-- Records for processing follows --

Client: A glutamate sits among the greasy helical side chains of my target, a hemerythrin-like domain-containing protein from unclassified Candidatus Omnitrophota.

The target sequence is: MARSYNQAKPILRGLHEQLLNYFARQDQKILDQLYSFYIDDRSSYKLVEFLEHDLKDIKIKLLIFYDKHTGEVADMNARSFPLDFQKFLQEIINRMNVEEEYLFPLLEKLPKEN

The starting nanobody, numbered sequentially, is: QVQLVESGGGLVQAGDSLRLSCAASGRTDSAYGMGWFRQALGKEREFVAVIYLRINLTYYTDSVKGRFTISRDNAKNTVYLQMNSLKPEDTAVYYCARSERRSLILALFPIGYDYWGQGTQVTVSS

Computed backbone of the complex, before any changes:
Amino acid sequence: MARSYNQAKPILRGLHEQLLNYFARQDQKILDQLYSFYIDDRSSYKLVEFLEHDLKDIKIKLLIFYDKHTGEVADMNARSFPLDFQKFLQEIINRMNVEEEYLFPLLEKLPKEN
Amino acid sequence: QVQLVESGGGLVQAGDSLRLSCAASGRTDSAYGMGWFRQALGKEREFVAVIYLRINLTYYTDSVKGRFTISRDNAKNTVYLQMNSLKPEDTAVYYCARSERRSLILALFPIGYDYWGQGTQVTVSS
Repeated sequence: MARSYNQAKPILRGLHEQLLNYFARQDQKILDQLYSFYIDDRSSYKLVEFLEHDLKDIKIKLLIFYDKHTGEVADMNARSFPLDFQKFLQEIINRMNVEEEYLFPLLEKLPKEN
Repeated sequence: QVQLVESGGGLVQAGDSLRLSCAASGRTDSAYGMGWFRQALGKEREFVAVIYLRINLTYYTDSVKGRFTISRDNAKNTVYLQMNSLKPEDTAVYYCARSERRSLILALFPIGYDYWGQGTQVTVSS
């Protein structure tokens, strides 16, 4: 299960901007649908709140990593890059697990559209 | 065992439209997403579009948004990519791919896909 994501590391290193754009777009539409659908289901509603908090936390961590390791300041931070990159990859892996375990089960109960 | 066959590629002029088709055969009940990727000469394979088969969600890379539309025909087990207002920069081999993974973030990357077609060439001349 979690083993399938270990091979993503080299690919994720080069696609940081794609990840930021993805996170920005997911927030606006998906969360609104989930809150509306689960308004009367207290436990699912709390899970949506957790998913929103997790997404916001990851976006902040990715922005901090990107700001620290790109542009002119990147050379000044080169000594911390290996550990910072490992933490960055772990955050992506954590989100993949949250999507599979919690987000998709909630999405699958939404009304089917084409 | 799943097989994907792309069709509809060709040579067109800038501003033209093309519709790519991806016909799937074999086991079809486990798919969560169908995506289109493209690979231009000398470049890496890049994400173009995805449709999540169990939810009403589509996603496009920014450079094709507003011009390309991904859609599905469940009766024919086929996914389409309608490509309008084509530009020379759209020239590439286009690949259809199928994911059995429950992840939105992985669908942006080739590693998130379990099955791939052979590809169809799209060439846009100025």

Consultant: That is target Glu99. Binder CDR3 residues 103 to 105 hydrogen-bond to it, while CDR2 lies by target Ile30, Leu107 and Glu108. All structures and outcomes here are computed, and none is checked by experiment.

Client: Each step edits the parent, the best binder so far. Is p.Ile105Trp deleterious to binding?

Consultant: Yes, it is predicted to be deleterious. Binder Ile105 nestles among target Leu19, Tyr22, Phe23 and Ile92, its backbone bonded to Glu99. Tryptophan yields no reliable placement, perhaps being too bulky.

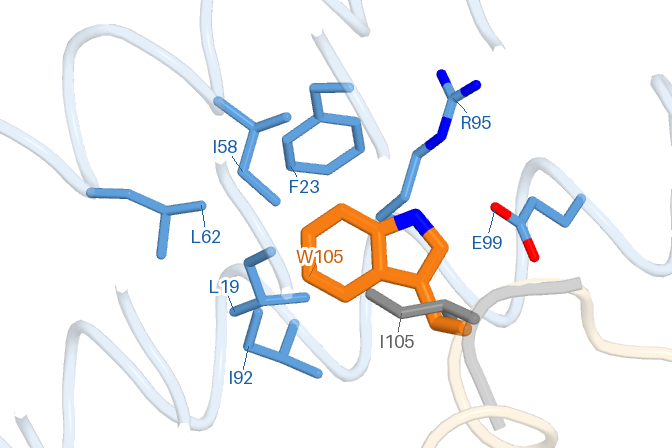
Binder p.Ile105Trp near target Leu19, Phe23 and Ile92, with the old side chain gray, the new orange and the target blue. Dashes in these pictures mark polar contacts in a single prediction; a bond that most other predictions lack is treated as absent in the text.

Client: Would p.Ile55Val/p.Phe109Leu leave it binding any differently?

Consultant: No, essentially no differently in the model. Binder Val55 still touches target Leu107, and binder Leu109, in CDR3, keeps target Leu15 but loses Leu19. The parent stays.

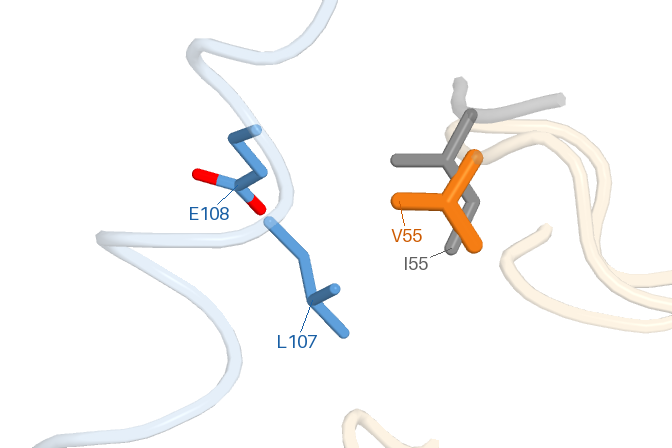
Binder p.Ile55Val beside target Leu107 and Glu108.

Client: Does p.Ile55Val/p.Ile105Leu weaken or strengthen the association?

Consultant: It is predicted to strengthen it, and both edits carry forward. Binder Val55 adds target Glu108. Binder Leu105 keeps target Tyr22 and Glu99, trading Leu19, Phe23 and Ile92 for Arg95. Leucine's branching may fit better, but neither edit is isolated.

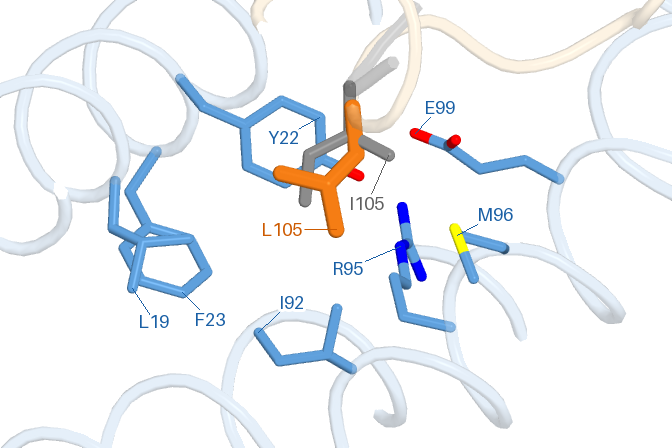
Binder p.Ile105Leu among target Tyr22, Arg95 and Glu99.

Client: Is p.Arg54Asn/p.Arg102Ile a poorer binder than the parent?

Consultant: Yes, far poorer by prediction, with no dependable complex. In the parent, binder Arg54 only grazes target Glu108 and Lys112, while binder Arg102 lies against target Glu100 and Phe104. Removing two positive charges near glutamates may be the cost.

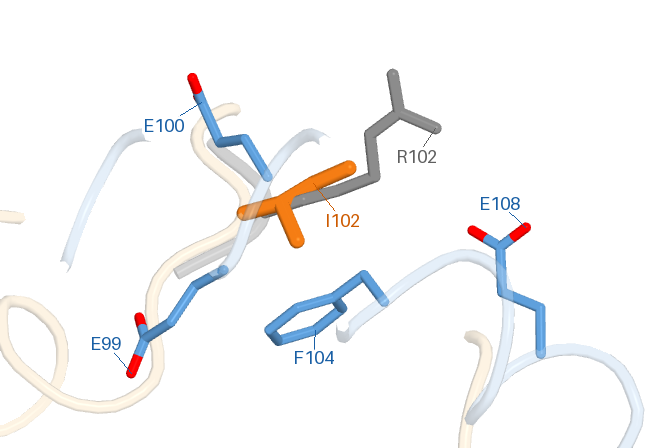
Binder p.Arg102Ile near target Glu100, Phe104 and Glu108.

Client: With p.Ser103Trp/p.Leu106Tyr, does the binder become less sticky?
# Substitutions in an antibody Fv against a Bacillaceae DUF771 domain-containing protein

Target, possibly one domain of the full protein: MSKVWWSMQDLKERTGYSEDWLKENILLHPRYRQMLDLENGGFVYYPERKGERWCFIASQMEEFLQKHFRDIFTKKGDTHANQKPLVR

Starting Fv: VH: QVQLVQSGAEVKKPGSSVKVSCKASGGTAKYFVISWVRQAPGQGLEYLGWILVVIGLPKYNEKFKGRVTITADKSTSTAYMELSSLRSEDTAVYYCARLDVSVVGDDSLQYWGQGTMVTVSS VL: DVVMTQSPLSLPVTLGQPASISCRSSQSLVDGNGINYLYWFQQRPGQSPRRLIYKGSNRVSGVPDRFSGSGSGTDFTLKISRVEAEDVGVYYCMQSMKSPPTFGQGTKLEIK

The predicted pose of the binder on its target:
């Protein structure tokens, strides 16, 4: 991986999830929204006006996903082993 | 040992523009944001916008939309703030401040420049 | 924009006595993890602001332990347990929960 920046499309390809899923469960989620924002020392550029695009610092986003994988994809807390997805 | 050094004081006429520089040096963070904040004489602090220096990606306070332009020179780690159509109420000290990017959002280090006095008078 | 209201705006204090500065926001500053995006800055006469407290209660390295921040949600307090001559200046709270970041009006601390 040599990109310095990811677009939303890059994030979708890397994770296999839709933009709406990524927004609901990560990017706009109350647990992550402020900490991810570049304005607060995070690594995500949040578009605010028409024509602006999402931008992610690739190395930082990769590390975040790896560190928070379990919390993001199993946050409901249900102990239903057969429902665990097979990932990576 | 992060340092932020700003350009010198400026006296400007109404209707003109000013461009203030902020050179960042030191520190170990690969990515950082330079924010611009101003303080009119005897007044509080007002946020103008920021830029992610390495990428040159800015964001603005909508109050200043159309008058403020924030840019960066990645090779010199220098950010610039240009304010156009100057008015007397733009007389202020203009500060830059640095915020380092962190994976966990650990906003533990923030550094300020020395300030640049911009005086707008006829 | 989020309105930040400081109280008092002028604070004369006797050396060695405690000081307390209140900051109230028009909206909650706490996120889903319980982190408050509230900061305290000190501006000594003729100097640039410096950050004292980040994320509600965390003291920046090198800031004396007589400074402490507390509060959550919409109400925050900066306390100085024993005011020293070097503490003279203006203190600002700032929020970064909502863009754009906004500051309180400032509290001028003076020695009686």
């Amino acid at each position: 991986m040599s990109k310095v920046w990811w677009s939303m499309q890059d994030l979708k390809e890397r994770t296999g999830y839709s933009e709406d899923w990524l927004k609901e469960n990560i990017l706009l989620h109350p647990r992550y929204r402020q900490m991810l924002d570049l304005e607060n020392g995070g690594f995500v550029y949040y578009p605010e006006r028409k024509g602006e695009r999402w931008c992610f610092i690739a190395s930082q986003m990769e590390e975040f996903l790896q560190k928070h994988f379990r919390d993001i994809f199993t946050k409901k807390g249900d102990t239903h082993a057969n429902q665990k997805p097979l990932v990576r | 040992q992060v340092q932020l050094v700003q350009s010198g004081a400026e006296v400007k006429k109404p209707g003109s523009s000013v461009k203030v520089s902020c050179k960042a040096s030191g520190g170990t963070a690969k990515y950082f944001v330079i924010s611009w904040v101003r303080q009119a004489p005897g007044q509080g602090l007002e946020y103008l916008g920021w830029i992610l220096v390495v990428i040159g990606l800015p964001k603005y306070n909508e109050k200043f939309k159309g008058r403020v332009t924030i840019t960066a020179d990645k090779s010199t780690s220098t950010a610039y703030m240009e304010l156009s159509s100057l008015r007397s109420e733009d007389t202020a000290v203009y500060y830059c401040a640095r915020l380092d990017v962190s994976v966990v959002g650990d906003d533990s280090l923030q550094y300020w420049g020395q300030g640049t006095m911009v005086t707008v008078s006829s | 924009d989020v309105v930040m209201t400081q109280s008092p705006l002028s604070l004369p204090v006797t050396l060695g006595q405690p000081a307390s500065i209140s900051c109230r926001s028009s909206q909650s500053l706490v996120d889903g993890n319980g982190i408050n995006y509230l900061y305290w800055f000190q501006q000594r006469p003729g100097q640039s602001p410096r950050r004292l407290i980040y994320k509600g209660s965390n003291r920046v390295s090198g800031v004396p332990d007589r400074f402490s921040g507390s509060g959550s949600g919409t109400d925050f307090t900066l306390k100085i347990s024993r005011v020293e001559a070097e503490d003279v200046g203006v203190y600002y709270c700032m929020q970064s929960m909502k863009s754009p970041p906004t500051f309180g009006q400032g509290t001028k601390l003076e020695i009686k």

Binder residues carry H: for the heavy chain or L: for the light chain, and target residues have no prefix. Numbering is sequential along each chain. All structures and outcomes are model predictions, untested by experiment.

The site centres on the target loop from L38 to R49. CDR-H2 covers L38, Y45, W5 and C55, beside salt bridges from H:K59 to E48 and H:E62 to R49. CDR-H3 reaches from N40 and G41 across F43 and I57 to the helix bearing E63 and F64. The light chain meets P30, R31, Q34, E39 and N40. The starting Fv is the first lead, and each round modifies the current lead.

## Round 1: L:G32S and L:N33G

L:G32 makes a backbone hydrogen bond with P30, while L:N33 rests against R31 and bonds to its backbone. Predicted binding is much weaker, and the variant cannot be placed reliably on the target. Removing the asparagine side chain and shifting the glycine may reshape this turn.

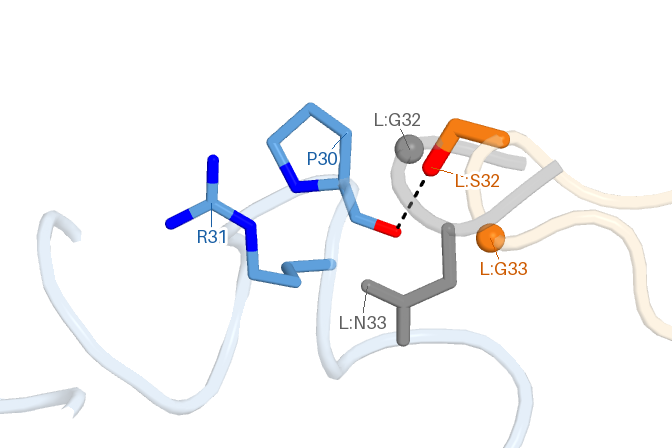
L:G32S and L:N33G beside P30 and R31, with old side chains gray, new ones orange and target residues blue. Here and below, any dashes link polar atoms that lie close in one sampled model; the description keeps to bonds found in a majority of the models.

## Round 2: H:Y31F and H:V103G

-- Records for processing concluded --

Range to copy from the listing above: the line with "Consultant: No, essentially" through the line with "Client: Does p.Ile55Val/p.Ile105Leu". Transcribe it exactly and skip the pictures.

Consultant: No, essentially no differently in the model. Binder Val55 still touches target Leu107, and binder Leu109, in CDR3, keeps target Leu15 but loses Leu19. The parent stays.

Binder p.Ile55Val beside target Leu107 and Glu108.

Client: Does p.Ile55Val/p.Ile105Leu weaken or strengthen the association?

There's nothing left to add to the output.